= Michael Joseph Crumpton =

Michael Joseph Crumpton CBE, FRS (born 7 June 1929) is a British scientist who was Director of Research (Laboratories) for the Imperial Cancer Research Fund Laboratories based in London (now part of Cancer Research UK).

==Early life and education==
Michael Joseph Crumpton was born on 7 June 1929, as the son of Charles and Edith Crumpton. He was educated at Poole Grammar School in Poole, Dorset, England, and University College Southampton (now Southampton University) and obtained a BSc from the University of London (the awarding body at the time). He then worked at the Lister Institute of Preventive Medicine, obtaining a PhD, also from London University.

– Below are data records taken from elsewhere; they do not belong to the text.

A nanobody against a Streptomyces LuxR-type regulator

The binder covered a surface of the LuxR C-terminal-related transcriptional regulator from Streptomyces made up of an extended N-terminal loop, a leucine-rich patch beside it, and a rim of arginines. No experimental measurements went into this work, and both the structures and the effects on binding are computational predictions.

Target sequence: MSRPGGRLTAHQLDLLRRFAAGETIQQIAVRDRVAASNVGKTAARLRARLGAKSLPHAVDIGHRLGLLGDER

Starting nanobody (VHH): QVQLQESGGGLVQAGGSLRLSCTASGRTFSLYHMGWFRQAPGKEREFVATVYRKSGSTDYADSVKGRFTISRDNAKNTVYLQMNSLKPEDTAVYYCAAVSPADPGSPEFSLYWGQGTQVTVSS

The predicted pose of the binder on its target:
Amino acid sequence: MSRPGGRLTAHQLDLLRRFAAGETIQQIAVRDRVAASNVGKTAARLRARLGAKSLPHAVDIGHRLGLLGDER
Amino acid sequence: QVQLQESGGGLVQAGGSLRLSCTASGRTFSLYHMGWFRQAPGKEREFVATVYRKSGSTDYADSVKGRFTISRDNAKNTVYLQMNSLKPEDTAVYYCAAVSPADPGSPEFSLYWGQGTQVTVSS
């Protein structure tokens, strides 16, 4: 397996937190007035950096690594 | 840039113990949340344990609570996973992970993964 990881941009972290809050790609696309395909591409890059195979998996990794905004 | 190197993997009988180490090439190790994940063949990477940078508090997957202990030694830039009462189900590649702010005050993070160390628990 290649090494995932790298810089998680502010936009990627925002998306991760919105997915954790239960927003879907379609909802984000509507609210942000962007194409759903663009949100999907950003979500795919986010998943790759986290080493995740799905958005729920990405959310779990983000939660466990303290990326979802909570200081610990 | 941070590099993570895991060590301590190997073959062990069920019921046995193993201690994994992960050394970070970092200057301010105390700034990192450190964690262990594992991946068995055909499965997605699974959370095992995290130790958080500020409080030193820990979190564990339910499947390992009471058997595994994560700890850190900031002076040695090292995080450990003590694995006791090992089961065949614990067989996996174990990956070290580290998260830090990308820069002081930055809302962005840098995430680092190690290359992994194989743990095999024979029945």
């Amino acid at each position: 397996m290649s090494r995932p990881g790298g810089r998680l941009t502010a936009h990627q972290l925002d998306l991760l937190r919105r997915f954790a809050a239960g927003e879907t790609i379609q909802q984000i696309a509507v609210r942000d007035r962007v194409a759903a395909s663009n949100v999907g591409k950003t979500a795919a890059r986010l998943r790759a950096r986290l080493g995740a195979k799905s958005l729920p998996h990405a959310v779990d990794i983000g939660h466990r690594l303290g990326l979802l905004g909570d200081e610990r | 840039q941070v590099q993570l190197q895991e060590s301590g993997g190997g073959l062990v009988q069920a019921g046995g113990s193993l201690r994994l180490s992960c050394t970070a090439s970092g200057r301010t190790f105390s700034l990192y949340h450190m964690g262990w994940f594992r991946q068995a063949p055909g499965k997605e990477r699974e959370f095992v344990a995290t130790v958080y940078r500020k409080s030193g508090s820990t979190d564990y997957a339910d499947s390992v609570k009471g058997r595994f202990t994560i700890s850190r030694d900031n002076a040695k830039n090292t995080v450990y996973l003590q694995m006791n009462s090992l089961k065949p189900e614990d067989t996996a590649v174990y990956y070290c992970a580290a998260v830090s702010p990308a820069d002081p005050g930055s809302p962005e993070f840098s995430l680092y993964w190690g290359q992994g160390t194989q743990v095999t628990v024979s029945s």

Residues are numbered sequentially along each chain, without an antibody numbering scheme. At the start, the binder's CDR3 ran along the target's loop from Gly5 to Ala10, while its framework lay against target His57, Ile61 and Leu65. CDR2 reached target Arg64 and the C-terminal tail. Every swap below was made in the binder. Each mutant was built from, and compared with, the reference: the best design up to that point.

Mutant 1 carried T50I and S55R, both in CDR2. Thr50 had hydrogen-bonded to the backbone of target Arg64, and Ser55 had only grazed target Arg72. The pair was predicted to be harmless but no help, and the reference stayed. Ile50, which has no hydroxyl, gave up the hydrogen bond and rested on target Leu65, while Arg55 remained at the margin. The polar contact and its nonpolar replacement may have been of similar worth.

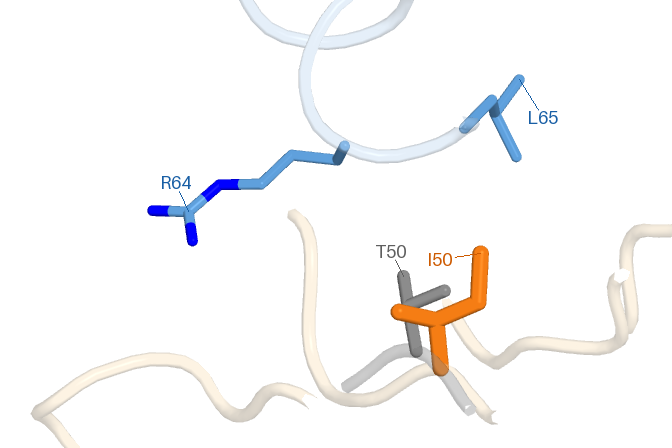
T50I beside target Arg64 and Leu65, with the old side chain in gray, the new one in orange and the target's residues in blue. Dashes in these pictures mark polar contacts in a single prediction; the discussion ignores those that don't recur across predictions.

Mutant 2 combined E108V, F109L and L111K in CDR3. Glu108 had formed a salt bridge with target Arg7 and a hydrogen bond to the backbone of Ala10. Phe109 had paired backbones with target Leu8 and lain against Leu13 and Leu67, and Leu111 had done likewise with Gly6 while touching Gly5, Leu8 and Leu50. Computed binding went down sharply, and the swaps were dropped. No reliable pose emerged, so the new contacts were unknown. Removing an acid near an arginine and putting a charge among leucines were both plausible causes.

From 1953 to 1955, he did National Service with the Royal Army Medical Corps.

==Career==
From 1955 to 1960, he was a member of the scientific staff of the Microbiological Research Establishment, now part of the Defence Science and Technology Laboratory (or 'dstl' for short) based at Porton Down, near Salisbury, Wiltshire, and usually simply referred to as 'Porton Down'. From 1960–66 he was a Research Fellow in the Immunology Department of St Mary's Hospital Medical School then part of London University, now part of Imperial College.

Crumpton then joined the scientific staff at the National Institute for Medical Research based in Mill Hill, London, becoming Head of the Biochemistry Division from 1976–79 and the Cell Board from 1979–1983. The Institute moved to the new Francis Crick Institute in Camden in 2016.

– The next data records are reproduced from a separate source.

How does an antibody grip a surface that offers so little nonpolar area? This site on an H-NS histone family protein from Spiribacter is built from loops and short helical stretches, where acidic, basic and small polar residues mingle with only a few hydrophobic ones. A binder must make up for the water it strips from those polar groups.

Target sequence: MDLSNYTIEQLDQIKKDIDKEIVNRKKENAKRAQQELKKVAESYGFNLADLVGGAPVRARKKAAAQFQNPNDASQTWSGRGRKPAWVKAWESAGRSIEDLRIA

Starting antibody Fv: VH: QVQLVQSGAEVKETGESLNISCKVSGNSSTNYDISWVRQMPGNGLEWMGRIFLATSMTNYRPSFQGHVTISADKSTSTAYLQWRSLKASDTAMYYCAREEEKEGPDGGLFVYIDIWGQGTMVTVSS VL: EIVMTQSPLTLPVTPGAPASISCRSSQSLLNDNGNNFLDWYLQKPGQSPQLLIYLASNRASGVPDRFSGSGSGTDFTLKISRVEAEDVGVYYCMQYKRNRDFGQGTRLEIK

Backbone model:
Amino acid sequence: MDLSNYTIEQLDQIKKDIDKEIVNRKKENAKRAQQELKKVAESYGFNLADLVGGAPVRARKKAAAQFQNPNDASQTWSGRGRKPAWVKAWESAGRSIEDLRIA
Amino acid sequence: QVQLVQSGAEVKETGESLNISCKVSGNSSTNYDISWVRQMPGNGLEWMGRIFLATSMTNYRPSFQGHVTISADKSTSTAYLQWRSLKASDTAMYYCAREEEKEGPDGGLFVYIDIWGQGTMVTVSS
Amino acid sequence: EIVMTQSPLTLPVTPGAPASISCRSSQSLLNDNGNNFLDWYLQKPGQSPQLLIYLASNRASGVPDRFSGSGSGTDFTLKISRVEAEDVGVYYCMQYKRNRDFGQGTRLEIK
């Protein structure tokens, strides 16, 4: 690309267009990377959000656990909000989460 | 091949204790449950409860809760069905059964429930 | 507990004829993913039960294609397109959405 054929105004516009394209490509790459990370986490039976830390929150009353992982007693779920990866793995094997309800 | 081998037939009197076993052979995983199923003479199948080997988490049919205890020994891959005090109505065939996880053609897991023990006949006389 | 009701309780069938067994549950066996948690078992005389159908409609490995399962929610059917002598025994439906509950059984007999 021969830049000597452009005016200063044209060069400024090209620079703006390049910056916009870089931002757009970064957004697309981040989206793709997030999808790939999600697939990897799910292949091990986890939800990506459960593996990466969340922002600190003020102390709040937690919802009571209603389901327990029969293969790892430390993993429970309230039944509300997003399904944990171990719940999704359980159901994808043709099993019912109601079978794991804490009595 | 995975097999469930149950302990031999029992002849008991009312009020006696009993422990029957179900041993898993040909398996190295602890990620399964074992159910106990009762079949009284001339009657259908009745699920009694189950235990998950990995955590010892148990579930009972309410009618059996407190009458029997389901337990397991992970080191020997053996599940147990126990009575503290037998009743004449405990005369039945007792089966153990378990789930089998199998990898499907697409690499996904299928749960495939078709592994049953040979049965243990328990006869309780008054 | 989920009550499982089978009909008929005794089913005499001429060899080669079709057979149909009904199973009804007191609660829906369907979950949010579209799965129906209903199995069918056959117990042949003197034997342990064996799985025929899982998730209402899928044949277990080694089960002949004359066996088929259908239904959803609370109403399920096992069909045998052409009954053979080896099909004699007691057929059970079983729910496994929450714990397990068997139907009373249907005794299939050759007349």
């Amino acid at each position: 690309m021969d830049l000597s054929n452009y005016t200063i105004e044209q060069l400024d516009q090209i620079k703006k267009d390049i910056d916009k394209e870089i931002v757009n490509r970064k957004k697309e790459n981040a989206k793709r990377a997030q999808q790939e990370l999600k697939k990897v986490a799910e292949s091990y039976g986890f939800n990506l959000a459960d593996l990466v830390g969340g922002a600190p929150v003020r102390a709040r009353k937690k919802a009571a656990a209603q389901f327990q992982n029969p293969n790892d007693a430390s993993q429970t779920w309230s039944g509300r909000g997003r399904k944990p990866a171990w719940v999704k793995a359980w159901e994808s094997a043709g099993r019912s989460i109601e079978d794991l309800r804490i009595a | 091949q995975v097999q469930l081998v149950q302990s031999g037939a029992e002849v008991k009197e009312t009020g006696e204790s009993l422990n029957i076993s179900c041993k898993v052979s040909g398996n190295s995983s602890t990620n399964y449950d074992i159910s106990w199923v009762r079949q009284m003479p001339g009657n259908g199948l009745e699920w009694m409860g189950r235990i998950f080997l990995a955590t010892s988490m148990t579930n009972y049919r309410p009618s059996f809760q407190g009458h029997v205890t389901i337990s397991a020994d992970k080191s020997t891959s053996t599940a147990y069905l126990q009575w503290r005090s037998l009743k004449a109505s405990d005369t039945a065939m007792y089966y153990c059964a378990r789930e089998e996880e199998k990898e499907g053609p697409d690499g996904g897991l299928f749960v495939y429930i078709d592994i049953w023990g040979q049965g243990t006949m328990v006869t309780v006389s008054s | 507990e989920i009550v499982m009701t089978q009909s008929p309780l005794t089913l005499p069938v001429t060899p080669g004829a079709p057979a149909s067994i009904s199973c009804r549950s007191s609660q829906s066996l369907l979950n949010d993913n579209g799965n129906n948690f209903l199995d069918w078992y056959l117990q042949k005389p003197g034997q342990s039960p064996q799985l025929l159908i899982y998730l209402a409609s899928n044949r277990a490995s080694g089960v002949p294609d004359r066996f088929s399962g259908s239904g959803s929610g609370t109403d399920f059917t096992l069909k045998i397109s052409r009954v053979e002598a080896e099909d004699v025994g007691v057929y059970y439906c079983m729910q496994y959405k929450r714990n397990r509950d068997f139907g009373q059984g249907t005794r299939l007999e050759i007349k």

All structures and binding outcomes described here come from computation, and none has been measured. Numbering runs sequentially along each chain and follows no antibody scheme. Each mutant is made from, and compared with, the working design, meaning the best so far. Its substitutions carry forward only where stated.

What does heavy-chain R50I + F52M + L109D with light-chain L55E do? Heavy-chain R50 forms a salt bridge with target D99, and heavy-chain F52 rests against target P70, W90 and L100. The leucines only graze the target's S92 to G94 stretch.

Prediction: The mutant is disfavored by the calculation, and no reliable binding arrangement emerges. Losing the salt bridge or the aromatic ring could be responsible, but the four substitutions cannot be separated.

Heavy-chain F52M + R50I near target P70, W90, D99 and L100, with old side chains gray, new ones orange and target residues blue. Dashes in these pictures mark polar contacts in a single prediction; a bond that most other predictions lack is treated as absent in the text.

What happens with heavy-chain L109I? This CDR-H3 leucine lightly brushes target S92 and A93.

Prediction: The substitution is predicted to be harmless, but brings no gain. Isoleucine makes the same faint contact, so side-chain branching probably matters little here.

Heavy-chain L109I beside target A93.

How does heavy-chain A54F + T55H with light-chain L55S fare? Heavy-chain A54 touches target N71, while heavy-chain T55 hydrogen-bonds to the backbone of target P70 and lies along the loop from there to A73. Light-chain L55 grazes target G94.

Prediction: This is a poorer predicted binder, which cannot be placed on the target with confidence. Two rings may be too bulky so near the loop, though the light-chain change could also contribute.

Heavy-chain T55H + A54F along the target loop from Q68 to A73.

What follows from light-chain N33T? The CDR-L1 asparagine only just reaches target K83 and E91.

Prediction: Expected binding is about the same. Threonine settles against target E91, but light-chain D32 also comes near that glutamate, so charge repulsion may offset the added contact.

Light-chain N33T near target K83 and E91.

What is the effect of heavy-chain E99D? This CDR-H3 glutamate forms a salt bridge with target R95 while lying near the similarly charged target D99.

Crumpton became a non-executive Director of Imperial Cancer Research Technology Ltd, part of the Imperial Cancer Research Fund from 1989–1999 and was Chief Operating Officer from 1993–94.

Crumpton was a member and later chairman of the World Health Organization’s steering committee for Polysaccharide encapsulated bacteria from 1984–1991. He has also served on many other scientific and medical committees in England, Canada and the United States.

Crumpton gave the Bernal Lecture in 2004 entitled: "Are low-frequency environmental fields a health hazard?".

==Personal life==
In 1960 he married Janet Elizabeth Dean, and they had one son and two daughters.

Crumpton was created FRS in 1979 and was appointed a CBE in 1991. He was a founding fellow of the Academy of Medical Sciences (FMedSci) in 1998.